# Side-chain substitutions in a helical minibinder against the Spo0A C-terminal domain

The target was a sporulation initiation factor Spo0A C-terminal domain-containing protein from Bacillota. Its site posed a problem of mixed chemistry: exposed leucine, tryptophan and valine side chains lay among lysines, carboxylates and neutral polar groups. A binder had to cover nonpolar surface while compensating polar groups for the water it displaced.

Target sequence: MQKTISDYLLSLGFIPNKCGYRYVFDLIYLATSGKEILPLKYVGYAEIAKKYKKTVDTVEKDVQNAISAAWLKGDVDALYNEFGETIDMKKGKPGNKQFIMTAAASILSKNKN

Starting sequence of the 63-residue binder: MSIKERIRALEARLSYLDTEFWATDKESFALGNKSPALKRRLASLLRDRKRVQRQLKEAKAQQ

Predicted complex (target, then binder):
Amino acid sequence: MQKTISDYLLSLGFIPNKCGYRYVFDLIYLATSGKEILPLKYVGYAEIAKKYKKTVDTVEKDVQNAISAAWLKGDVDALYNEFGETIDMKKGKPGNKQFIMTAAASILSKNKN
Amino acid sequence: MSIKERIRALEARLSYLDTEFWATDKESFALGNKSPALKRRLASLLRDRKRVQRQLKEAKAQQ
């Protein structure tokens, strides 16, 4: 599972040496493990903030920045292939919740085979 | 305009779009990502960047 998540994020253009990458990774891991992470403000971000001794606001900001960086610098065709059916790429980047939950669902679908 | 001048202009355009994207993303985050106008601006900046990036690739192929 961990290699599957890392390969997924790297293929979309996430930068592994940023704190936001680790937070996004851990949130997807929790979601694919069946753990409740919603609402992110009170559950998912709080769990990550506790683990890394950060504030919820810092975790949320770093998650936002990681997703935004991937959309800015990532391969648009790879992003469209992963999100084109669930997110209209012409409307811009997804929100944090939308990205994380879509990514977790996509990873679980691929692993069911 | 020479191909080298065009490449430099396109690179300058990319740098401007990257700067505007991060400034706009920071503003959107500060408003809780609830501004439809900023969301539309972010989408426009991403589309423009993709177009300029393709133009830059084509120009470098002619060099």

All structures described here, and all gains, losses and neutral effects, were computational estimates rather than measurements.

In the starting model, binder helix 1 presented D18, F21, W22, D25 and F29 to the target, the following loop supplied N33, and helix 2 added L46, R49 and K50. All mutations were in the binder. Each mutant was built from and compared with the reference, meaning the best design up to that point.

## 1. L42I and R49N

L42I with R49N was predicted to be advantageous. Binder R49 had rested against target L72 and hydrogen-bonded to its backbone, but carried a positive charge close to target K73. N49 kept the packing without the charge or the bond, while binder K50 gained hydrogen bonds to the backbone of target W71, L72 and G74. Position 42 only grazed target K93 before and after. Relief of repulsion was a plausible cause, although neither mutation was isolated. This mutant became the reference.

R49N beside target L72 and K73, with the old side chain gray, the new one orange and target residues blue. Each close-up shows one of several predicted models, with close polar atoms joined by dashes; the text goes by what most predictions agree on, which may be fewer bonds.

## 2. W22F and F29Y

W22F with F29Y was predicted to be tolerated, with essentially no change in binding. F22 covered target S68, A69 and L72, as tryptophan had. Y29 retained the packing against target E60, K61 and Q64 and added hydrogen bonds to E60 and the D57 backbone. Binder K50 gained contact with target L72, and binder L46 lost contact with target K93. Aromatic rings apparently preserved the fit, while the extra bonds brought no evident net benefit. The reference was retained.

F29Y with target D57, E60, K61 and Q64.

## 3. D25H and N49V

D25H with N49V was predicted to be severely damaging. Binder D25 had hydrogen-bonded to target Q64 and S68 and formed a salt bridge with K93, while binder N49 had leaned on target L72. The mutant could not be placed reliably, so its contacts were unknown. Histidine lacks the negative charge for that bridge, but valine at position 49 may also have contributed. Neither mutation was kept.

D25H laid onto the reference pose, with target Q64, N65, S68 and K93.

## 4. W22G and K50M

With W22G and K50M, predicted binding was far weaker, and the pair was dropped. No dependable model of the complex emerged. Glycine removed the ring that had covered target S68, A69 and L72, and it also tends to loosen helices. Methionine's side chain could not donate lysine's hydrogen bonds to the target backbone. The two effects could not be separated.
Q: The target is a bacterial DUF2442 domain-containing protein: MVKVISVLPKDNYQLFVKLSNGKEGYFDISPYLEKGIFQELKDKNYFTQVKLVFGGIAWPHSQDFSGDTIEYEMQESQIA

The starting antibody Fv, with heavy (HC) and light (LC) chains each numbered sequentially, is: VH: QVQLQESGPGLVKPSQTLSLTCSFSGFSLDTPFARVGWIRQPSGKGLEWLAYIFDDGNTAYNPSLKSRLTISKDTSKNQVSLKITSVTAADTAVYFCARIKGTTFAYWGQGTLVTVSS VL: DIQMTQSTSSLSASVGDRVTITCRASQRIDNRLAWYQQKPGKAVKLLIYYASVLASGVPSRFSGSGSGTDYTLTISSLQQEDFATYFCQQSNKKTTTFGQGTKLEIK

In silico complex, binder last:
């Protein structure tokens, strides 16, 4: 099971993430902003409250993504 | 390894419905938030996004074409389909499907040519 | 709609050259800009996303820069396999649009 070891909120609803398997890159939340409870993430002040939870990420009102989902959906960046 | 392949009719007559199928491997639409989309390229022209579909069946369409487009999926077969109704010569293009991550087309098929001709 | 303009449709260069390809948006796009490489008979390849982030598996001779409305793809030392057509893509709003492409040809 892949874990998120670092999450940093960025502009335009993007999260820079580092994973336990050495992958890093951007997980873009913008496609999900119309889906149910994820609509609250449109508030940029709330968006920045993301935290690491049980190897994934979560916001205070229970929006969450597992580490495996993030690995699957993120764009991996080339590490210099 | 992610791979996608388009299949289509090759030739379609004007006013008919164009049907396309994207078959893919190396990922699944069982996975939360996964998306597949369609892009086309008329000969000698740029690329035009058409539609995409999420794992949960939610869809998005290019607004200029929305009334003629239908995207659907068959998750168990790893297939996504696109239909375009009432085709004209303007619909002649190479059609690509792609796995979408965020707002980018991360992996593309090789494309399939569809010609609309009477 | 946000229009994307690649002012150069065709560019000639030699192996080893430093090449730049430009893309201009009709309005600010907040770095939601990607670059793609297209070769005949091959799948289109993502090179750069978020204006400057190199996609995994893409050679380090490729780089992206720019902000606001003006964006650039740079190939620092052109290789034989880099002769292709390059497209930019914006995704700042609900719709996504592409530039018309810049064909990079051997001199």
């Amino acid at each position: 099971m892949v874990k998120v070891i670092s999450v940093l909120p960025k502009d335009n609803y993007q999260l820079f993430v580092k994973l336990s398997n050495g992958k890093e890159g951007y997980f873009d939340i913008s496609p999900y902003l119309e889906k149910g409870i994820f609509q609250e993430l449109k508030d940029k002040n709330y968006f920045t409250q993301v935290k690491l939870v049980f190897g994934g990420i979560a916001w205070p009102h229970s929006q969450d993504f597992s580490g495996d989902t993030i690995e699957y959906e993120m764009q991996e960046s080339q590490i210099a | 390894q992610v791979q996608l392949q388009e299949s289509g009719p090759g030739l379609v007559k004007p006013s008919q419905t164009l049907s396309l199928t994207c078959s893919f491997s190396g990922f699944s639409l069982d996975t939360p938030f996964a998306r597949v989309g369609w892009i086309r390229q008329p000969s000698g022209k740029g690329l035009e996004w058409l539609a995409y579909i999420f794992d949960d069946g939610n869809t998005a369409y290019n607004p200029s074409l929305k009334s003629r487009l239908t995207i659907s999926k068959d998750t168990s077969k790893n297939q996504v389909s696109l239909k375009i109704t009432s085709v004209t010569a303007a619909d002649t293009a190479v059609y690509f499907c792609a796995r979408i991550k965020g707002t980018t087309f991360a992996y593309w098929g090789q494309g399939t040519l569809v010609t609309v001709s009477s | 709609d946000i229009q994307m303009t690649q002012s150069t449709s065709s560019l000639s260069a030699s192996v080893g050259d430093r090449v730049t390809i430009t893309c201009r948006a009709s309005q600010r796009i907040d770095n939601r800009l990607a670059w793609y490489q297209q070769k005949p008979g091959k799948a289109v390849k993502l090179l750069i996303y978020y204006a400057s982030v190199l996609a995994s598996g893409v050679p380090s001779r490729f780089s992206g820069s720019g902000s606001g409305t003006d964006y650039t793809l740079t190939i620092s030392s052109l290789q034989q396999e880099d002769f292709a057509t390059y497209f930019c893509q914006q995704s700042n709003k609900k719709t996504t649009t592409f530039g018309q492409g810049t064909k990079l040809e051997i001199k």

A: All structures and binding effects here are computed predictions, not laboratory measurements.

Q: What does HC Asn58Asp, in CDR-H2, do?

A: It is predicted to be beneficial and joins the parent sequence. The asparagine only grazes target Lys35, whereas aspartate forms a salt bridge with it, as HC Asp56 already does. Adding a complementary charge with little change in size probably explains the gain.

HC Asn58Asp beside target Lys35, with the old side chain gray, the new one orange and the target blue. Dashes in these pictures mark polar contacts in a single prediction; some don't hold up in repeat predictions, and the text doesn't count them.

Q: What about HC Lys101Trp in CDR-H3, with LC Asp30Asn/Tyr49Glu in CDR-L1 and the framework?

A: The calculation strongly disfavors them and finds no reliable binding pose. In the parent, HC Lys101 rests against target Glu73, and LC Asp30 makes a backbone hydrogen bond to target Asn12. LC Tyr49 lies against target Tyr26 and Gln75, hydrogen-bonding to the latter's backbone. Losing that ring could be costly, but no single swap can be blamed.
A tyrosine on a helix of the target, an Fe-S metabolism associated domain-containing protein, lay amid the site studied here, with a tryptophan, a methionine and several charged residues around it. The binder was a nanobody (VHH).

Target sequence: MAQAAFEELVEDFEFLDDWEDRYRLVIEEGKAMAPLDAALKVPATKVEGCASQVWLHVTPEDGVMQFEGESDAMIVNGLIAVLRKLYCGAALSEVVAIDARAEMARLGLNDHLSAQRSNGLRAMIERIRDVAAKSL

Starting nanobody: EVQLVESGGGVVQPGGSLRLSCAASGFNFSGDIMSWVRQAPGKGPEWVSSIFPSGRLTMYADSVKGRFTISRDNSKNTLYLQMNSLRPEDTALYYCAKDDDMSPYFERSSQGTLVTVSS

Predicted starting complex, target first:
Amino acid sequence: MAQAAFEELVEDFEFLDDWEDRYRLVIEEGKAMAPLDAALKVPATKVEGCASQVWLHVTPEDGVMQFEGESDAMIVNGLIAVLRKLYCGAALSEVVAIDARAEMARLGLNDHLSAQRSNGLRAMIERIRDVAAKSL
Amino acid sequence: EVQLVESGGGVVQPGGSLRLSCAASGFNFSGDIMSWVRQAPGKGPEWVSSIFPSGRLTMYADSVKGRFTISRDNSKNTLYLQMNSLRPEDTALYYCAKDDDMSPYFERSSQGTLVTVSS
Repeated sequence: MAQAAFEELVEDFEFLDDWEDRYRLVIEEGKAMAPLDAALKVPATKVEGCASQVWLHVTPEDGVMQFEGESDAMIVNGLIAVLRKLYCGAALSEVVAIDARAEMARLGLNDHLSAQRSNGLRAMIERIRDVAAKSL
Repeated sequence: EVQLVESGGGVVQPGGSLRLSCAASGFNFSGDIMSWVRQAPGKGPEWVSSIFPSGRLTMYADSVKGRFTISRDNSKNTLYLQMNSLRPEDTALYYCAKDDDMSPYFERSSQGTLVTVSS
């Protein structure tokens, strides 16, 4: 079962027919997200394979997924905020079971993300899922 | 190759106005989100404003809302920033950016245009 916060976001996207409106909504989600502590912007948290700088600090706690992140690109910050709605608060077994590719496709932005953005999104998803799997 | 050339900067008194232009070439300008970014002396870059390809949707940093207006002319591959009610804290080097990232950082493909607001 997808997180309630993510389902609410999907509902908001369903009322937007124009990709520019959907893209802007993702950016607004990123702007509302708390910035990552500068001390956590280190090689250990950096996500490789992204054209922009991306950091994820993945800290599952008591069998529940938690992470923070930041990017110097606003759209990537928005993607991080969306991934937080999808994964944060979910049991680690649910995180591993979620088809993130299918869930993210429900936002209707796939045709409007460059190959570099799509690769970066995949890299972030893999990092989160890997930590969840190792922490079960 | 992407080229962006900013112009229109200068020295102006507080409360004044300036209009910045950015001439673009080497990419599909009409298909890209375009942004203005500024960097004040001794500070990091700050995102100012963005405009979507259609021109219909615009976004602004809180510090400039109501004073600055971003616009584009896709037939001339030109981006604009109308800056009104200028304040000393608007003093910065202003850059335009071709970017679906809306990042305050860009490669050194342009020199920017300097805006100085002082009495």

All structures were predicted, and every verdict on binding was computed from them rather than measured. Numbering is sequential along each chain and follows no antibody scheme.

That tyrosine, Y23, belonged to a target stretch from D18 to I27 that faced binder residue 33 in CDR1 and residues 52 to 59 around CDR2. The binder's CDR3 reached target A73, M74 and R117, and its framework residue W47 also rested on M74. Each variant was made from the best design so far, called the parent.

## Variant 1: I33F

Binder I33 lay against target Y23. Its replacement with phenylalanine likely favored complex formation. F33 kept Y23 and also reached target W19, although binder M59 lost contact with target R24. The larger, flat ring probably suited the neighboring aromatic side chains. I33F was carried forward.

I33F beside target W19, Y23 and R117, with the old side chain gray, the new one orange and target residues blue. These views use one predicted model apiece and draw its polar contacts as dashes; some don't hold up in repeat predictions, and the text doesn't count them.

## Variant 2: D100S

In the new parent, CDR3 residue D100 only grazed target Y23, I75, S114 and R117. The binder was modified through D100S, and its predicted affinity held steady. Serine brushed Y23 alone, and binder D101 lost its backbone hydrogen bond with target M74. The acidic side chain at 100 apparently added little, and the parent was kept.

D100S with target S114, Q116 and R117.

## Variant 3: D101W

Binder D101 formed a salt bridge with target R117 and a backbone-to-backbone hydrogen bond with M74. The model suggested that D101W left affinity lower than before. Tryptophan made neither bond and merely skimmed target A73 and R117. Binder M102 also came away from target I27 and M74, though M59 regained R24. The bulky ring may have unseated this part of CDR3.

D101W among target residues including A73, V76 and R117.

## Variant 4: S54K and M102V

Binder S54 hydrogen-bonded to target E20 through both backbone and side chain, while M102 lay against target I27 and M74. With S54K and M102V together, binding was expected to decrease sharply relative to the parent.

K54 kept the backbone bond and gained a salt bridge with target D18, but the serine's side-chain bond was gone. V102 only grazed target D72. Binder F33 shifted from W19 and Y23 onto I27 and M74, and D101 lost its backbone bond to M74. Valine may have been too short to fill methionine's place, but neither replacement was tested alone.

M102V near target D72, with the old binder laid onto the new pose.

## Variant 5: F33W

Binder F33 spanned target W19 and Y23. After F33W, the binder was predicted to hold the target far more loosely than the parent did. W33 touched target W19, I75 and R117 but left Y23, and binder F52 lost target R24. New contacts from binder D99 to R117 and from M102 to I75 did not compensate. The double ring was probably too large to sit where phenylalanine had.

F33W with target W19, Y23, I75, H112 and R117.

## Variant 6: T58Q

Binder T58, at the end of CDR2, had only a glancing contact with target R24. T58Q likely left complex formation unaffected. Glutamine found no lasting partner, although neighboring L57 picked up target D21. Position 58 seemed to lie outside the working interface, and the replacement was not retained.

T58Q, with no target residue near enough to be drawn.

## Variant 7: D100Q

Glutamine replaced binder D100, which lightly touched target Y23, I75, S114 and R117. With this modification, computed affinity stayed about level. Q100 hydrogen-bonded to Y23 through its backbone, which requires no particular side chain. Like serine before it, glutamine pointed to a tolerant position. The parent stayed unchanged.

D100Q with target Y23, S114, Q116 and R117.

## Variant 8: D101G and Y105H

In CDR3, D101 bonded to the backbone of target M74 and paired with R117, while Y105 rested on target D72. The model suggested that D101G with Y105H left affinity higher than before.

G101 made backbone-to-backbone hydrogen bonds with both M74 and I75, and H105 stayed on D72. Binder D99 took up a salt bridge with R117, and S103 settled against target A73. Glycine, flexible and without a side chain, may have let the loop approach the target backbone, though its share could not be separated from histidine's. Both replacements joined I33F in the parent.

......

WHAT IS NEEDED — Go through the records from the first line and copy each one exactly, ending after the line that contains "16, 4: 599972040496493990903030920045292939919740085979". Give nothing else.

WORKED SOLUTION —
# Side-chain substitutions in a helical minibinder against the Spo0A C-terminal domain

The target was a sporulation initiation factor Spo0A C-terminal domain-containing protein from Bacillota. Its site posed a problem of mixed chemistry: exposed leucine, tryptophan and valine side chains lay among lysines, carboxylates and neutral polar groups. A binder had to cover nonpolar surface while compensating polar groups for the water it displaced.

Target sequence: MQKTISDYLLSLGFIPNKCGYRYVFDLIYLATSGKEILPLKYVGYAEIAKKYKKTVDTVEKDVQNAISAAWLKGDVDALYNEFGETIDMKKGKPGNKQFIMTAAASILSKNKN

Starting sequence of the 63-residue binder: MSIKERIRALEARLSYLDTEFWATDKESFALGNKSPALKRRLASLLRDRKRVQRQLKEAKAQQ

Predicted complex (target, then binder):
Amino acid sequence: MQKTISDYLLSLGFIPNKCGYRYVFDLIYLATSGKEILPLKYVGYAEIAKKYKKTVDTVEKDVQNAISAAWLKGDVDALYNEFGETIDMKKGKPGNKQFIMTAAASILSKNKN
Amino acid sequence: MSIKERIRALEARLSYLDTEFWATDKESFALGNKSPALKRRLASLLRDRKRVQRQLKEAKAQQ
């Protein structure tokens, strides 16, 4: 599972040496493990903030920045292939919740085979 | 305009779009990502960047 998540994020253009990458990774891991992470403000971000001794606001900001960086610098065709059916790429980047939950669902679908 | 001048202009355009994207993303985050106008601006900046990036690739192929 961990290699599957890392390969997924790297293929979309996430930068592994940023704190936001680790937070996004851990949130997807929790979601694919069946753990409740919603609402992110009170559950998912709080769990990550506790683990890394950060504030919820810092975790949320770093998650936002990681997703935004991937959309800015990532391969648009790879992003469209992963999100084109669930997110209209012409409307811009997804929100944090939308990205994380879509990514977790996509990873679980691929692993069911 | 020479191909080298065009490449430099396109690179300058990319740098401007990257700067505007991060400034706009920071503003959107500060408003809780609830501004439809900023969301539309972010989408426009991403589309423009993709177009300029393709133009830059084509120009470098002619060099």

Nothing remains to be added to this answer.